▶ _DIRECTIONS_:
Please return only the lines from the one holding "G100Y+R103K near the" through the one holding "K102H+R103K near the", exactly as they appear in the records below, both ends included.

(Records from a data source)
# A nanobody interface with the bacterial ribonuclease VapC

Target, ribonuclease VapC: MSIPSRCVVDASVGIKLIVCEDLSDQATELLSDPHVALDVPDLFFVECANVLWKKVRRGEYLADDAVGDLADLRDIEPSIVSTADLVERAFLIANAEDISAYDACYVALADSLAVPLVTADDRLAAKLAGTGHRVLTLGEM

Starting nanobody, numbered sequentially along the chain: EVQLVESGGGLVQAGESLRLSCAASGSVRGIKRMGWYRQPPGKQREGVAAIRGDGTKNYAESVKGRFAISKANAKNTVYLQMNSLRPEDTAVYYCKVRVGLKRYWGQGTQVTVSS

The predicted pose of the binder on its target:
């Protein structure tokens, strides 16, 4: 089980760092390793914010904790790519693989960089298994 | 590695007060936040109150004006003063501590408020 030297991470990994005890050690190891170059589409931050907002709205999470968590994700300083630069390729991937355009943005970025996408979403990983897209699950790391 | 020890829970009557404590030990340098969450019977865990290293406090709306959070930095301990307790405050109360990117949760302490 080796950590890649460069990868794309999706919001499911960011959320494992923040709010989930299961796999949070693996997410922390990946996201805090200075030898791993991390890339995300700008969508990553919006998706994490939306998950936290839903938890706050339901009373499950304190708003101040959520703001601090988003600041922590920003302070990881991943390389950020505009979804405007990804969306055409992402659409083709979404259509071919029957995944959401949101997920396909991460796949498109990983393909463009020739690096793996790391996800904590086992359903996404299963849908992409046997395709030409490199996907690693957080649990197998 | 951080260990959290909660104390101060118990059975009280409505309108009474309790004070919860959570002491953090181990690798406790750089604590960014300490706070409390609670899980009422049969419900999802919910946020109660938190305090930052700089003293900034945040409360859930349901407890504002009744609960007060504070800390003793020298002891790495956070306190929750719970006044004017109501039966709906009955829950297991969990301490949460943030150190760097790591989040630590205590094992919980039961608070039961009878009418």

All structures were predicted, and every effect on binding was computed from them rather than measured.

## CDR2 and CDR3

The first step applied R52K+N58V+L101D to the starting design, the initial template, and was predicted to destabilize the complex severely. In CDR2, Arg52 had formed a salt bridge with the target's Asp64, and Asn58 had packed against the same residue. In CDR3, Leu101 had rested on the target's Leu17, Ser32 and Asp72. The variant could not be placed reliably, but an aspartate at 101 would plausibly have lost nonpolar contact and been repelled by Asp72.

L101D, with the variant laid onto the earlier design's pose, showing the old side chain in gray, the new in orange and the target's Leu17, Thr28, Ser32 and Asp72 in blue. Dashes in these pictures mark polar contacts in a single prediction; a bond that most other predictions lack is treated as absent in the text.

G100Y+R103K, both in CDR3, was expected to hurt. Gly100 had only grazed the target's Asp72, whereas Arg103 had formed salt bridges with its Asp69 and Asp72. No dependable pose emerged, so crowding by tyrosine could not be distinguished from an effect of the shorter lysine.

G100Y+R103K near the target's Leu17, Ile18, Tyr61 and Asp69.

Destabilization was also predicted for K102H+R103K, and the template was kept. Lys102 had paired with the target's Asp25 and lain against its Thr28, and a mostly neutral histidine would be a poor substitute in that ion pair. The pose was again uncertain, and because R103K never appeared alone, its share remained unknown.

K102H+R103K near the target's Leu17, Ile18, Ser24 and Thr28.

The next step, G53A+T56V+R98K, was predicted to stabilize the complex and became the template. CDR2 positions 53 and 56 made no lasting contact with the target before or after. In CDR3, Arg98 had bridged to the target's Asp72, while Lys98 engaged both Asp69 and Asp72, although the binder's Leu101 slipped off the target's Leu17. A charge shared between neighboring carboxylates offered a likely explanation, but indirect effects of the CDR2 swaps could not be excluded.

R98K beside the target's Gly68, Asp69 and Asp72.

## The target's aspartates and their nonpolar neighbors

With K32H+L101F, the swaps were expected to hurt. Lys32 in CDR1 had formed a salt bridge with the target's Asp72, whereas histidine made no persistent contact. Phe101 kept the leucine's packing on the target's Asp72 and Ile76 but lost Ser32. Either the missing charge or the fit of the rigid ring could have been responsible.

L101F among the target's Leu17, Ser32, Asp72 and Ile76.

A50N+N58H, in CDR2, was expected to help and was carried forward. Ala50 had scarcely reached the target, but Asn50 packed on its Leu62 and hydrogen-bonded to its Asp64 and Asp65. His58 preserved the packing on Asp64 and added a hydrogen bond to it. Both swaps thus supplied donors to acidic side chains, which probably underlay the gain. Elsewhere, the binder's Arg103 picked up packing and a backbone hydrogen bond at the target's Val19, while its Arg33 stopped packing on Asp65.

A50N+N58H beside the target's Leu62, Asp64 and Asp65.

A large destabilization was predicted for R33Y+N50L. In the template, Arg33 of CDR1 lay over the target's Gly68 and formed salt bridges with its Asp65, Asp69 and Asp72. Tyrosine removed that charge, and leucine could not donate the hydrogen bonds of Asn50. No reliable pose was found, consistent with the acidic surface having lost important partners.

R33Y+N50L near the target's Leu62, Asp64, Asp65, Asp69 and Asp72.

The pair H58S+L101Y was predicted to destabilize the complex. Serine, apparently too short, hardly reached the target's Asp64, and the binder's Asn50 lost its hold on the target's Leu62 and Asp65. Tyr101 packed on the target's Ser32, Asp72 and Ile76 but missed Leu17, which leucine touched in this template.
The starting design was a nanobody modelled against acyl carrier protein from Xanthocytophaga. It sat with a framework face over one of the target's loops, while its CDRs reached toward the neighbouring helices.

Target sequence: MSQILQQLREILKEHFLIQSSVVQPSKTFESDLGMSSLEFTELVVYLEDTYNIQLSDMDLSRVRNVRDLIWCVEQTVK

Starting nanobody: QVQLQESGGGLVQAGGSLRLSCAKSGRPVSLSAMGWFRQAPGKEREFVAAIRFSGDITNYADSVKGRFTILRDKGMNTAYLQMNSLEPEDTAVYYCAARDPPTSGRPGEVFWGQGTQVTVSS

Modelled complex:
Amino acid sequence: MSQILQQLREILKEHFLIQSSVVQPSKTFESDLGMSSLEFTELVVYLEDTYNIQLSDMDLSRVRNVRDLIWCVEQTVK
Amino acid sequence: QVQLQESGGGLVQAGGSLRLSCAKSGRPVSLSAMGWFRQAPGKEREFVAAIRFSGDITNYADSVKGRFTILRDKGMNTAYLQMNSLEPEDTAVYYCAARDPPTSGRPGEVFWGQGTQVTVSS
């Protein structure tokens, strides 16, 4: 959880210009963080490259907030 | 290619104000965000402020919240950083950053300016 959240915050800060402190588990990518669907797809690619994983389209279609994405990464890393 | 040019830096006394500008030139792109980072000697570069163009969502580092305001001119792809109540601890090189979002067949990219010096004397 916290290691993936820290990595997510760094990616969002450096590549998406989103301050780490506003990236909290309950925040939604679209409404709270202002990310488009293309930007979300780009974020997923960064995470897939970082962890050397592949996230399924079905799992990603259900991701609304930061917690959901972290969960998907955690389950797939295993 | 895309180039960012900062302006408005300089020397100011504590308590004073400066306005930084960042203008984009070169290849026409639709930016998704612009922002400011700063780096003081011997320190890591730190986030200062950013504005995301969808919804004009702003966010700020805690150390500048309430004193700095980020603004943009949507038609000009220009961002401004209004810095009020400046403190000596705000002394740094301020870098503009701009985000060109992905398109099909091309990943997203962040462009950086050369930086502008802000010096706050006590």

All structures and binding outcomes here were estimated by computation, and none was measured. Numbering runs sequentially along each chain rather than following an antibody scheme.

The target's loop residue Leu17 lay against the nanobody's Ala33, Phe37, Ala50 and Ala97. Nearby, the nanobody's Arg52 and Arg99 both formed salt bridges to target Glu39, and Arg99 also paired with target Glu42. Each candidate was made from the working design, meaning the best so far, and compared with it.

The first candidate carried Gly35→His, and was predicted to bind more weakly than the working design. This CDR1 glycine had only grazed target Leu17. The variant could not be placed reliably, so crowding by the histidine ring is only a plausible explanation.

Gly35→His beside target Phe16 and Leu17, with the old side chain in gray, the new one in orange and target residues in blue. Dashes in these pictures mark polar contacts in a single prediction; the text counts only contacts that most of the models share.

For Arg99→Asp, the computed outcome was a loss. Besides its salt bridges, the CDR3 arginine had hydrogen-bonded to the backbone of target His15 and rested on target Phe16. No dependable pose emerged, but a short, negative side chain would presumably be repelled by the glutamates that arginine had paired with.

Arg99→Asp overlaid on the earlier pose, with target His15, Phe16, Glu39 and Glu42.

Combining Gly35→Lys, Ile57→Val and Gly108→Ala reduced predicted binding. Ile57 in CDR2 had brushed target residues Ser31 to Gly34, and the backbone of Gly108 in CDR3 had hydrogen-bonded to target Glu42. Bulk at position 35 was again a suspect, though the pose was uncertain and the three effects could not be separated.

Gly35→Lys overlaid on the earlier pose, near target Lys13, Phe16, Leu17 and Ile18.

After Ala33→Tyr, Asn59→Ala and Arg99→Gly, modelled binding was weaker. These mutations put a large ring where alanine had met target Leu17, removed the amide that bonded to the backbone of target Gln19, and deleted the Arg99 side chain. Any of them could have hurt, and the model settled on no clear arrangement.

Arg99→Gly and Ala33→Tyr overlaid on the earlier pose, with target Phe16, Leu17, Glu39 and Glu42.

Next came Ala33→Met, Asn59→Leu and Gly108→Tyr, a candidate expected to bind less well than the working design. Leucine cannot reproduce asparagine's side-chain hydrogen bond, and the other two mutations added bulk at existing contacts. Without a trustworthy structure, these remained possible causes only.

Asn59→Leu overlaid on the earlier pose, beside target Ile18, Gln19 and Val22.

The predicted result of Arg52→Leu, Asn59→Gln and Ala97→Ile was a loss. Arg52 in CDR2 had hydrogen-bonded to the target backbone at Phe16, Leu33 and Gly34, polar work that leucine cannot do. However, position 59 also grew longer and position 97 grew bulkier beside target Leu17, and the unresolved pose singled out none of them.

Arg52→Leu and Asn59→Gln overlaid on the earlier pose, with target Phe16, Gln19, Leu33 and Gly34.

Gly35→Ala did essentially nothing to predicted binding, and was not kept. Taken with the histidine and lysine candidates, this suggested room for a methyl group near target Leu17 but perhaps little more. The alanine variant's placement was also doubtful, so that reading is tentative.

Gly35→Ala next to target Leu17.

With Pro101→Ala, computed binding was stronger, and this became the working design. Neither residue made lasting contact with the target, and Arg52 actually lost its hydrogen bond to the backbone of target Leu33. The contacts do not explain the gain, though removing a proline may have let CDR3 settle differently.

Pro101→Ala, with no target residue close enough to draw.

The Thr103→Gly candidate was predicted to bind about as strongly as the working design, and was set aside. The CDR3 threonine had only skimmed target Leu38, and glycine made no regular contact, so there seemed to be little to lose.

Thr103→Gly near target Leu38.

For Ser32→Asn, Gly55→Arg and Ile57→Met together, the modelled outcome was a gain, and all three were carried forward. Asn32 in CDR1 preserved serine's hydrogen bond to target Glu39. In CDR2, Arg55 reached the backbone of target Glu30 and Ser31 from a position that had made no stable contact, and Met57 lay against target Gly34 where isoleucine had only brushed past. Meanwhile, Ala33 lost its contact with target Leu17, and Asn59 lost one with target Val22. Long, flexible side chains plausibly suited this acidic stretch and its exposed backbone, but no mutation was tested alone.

▶ _EXERCISE OUTPUT_:
G100Y+R103K near the target's Leu17, Ile18, Tyr61 and Asp69.

Destabilization was also predicted for K102H+R103K, and the template was kept. Lys102 had paired with the target's Asp25 and lain against its Thr28, and a mostly neutral histidine would be a poor substitute in that ion pair. The pose was again uncertain, and because R103K never appeared alone, its share remained unknown.

K102H+R103K near the target's Leu17, Ile18, Ser24 and Thr28.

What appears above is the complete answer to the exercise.